Her beauty—that of a shy, wild, quiveringly sensitive thing—seemed nothing to her. Even her soul, so strong for rhapsody, was not enough. She must have something to reinforce her pride, because she felt different from other people. Paul she eyed rather wistfully. On the whole, she scorned the male sex. But here was a new specimen, quick, light, graceful, who could be gentle and who could be sad, and who was clever, and who knew a lot, and who had a death in the family. The boy’s poor morsel of learning exalted him almost sky-high in her esteem. Yet she tried hard to scorn him, because he would not see in her the princess but only the swine-girl. And he scarcely observed her.
Then he was so ill, and she felt he would be weak. Then she would be stronger than he. Then she could love him. If she could be mistress of him in his weakness, take care of him, if he could depend on her, if she could, as it were, have him in her arms, how she would love him!
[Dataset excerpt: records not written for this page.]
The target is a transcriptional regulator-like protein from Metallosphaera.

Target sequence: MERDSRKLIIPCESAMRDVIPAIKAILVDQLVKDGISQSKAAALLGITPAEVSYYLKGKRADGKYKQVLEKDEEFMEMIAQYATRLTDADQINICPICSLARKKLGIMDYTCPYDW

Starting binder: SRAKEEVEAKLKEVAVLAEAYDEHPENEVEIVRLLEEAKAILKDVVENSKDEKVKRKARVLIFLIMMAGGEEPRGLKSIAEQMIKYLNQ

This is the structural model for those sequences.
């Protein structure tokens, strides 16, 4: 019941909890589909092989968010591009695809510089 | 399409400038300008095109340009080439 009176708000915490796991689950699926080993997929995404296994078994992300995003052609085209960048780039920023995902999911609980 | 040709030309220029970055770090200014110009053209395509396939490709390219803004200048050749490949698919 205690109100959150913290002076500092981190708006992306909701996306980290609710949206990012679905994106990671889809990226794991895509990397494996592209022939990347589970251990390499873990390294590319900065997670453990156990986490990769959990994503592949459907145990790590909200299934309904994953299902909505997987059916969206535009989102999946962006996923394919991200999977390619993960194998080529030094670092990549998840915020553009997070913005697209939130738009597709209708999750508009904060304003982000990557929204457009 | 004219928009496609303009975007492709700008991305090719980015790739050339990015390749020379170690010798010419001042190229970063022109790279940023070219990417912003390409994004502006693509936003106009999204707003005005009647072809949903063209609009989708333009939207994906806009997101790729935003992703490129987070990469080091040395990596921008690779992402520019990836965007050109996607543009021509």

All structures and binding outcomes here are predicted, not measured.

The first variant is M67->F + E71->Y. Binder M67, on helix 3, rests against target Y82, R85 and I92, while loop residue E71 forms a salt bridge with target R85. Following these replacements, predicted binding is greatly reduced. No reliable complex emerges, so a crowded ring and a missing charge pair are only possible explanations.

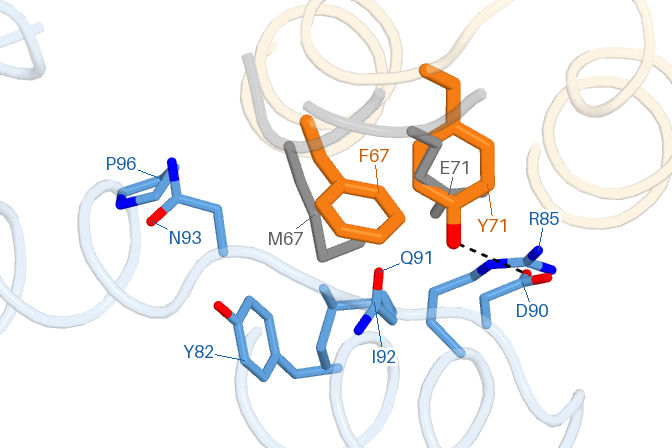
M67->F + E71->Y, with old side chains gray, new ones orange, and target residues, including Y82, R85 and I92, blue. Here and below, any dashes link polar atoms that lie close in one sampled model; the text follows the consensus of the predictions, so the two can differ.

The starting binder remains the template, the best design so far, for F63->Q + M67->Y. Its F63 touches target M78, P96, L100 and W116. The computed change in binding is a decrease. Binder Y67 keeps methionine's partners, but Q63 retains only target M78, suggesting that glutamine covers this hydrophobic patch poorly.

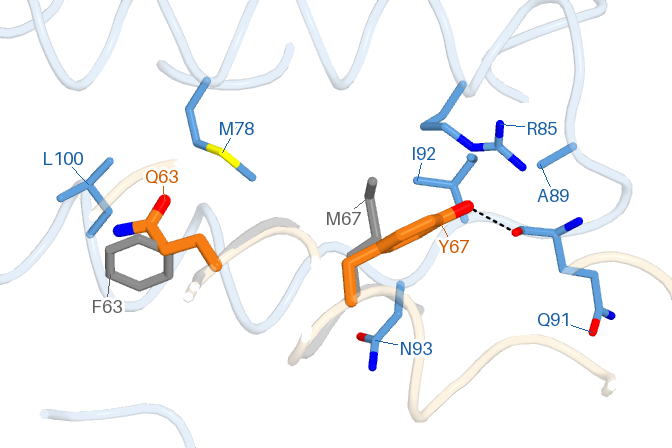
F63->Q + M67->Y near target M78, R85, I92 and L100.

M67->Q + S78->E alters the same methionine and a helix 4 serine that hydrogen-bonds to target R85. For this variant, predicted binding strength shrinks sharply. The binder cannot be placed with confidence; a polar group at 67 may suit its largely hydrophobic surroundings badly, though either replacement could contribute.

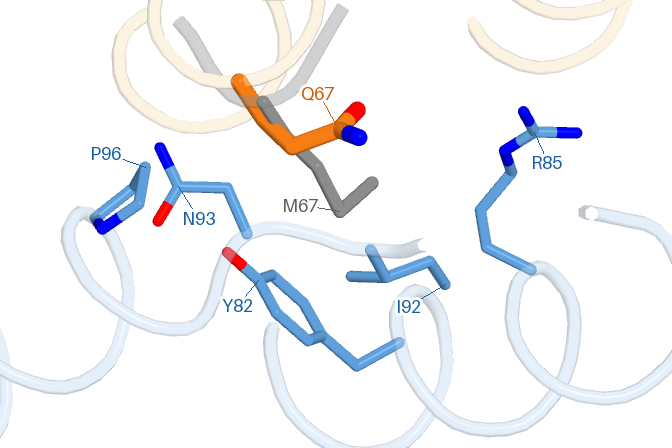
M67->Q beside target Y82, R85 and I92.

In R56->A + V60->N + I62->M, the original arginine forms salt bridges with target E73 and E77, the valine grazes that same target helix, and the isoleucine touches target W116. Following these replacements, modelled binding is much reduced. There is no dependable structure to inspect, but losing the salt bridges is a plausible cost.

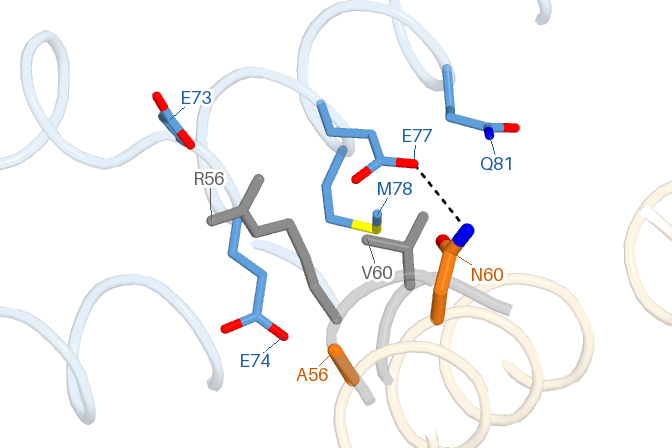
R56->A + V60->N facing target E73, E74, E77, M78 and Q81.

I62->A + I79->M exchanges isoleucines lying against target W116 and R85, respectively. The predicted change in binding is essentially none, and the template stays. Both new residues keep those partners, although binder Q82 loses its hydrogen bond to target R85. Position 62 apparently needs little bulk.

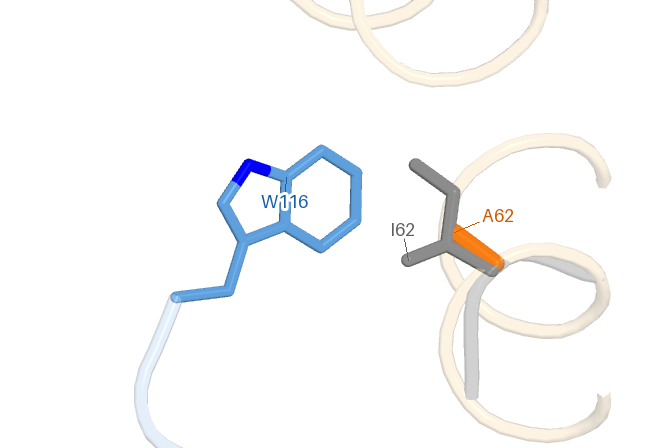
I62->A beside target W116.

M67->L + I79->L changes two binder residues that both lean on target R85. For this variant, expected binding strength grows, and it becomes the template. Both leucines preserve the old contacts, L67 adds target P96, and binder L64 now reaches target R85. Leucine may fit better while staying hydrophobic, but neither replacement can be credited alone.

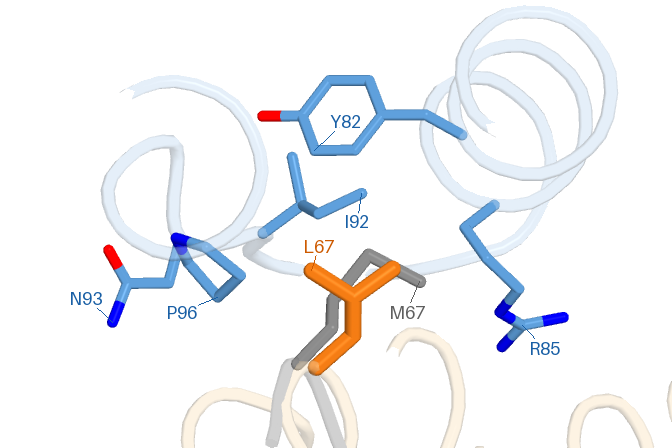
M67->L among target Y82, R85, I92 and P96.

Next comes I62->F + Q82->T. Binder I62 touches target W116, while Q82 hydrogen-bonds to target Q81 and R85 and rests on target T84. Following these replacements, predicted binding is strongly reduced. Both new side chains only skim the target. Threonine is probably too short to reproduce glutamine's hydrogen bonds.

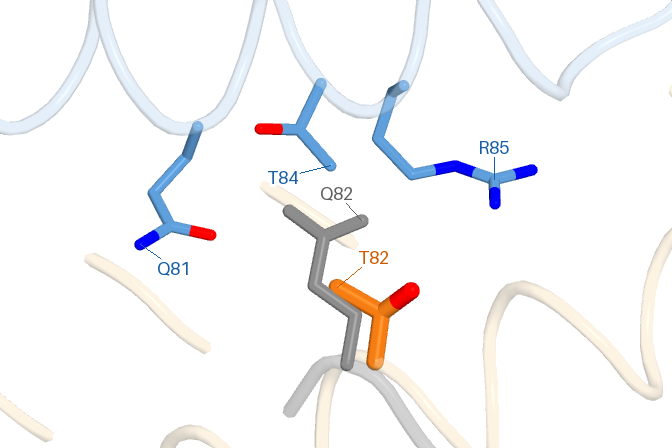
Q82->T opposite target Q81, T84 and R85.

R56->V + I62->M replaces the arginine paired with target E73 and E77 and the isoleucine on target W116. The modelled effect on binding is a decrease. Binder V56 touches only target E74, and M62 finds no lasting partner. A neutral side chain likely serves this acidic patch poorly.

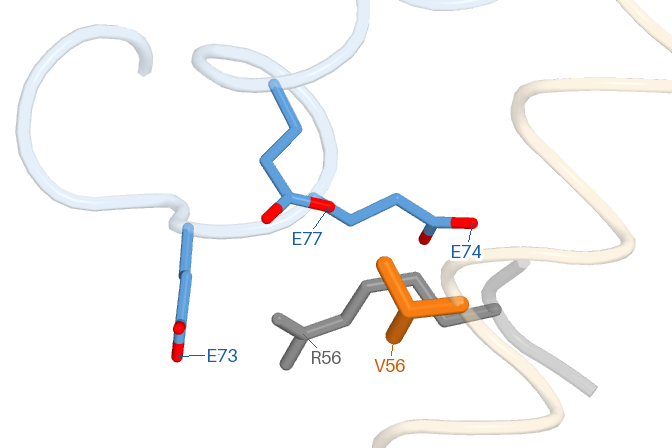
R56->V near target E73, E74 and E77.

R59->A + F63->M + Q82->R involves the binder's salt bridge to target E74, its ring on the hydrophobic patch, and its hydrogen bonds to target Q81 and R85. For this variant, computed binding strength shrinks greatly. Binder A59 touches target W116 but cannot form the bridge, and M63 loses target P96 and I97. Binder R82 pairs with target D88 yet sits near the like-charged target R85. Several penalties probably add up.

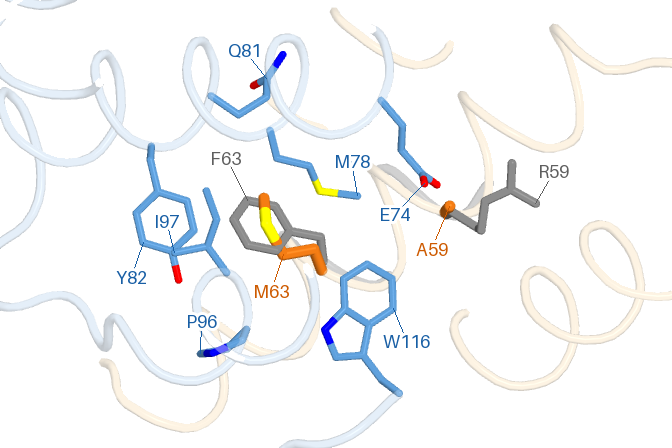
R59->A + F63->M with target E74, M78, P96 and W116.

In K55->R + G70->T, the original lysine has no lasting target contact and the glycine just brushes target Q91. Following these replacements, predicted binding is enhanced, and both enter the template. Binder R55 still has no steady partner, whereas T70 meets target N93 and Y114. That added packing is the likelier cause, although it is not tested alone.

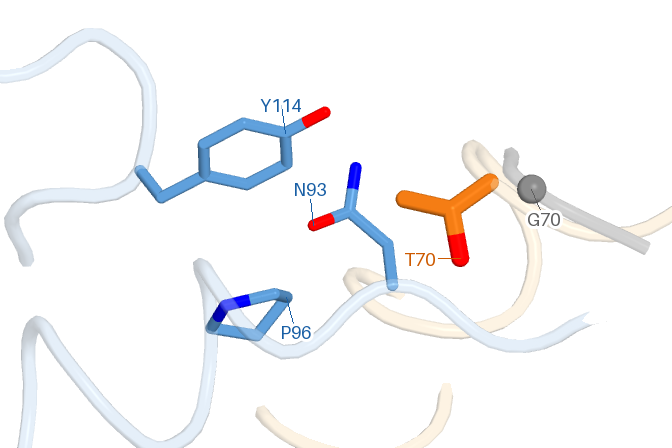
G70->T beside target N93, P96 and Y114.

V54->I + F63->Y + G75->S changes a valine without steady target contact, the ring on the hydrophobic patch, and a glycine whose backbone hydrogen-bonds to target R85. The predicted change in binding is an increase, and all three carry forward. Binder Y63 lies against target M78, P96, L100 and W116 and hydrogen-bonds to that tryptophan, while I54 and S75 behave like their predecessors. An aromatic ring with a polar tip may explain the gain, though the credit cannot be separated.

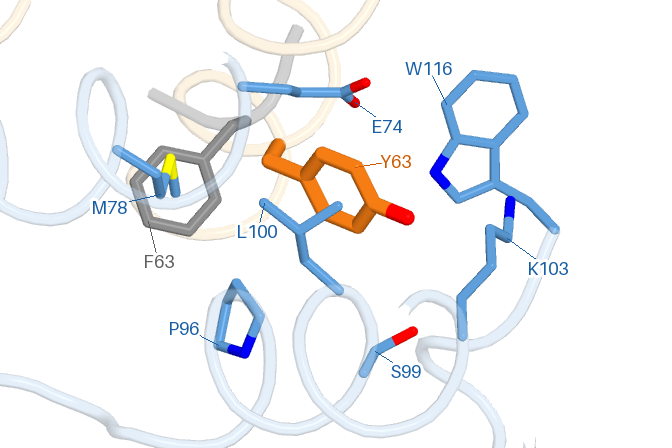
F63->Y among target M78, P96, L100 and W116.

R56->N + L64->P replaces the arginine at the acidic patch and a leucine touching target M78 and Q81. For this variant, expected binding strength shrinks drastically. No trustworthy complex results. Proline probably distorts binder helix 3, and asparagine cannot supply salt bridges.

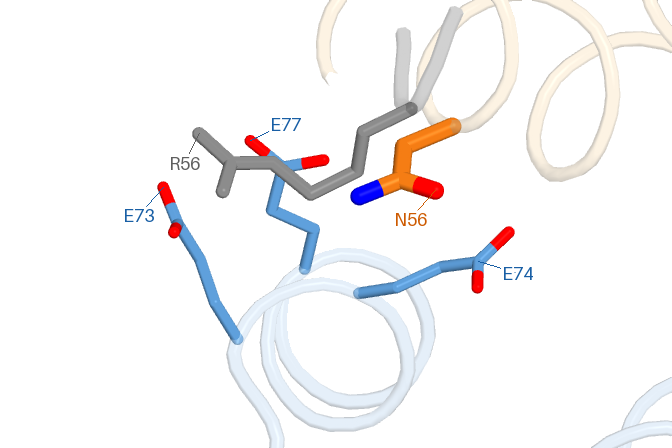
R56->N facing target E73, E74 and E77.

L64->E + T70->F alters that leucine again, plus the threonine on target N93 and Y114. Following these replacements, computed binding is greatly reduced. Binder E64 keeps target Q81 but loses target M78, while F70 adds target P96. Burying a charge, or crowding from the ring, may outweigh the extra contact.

As soon as the skies brightened and plum-blossom was out, Paul drove off in the milkman’s heavy float up to Willey Farm. Mr. Leivers shouted in a kindly fashion at the boy, then clicked to the horse as they climbed the hill slowly, in the freshness of the morning. White clouds went on their way, crowding to the back of the hills that were rousing in the springtime. The water of Nethermere lay below, very blue against the seared meadows and the thorn-trees.
It was four and a half miles’ drive. Tiny buds on the hedges, vivid as copper-green, were opening into rosettes; and thrushes called, and blackbirds shrieked and scolded. It was a new, glamorous world.